Валентин приумолк и задумался. Только мерно журчала вода, тоже задумчиво и молчаливо.
- Старуха-то одинокая совсем была. – Вдруг поднял голову Валентин.
- Преставилась?
- Нет. Жива. Была одинокая, да сейчас родня сыскалась. Приехали к ней. Пить не дают.
- Хорошее есть?
- Нет. Помирает она. Вот и делят сейчас, кто комнату получит.
- Ох... – Вздохнул унитаз.
И этот горестный вздох тянулся в ночи. Валентин всё слышал его, когда вернулся в комнату и засыпал.

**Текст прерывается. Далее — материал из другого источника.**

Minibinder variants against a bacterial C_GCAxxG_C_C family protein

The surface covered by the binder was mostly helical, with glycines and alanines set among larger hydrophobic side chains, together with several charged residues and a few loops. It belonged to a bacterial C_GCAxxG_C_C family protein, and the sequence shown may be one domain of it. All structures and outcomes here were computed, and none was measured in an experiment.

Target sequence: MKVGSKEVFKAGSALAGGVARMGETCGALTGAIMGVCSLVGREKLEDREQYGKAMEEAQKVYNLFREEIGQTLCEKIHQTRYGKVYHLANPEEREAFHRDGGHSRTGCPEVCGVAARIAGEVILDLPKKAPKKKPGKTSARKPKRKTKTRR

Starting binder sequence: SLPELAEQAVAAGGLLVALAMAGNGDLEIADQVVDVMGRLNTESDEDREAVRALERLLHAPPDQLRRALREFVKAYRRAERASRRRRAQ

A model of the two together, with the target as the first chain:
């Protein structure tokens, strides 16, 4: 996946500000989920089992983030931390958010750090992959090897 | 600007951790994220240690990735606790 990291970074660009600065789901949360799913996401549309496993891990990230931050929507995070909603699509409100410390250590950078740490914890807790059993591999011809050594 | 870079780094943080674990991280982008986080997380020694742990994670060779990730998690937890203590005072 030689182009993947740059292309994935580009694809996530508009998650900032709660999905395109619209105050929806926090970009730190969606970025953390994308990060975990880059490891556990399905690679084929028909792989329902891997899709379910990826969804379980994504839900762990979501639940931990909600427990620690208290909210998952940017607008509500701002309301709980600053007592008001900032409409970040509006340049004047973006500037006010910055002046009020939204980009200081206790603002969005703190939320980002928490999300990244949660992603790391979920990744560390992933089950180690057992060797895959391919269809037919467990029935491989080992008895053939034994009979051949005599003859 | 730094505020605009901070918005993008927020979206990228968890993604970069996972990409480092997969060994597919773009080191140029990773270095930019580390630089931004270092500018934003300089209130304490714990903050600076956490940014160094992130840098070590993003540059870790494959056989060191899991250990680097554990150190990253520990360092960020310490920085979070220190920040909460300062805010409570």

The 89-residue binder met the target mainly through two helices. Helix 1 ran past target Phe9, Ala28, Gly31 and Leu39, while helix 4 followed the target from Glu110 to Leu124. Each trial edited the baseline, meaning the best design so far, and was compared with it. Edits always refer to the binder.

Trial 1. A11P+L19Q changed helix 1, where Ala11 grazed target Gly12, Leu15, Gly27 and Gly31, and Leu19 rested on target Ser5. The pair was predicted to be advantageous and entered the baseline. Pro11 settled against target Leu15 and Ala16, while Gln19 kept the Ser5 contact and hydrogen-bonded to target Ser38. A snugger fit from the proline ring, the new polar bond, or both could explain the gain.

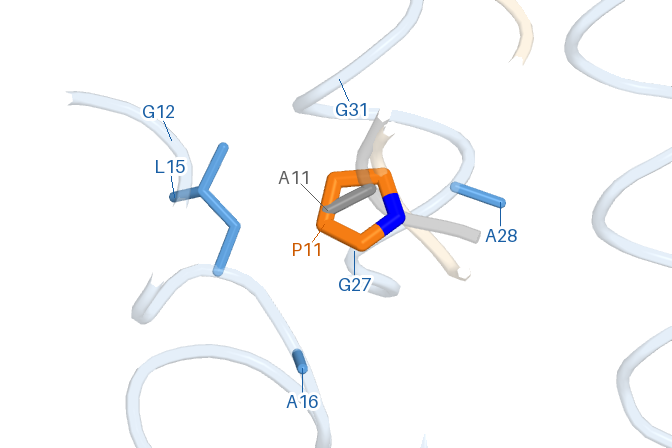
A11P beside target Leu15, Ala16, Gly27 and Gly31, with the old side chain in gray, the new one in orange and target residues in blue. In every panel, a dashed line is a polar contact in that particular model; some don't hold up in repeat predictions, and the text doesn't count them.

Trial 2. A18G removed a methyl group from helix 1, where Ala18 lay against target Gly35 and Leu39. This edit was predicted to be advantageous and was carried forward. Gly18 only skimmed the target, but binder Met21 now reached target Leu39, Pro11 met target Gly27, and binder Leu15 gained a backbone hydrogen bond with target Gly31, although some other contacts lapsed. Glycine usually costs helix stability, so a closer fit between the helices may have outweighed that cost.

Днём в хозмаге Валентин долго приценивался к чистящим средствам, выбирал. Купил гель для чистки с яркой этикеткой. Да приглядел тут же новый хомут-сидушку, долго прохаживался вдоль прилавков, обдумывая. Решил отложить вторую покупку на следующий раз. Слишком дорого выходило.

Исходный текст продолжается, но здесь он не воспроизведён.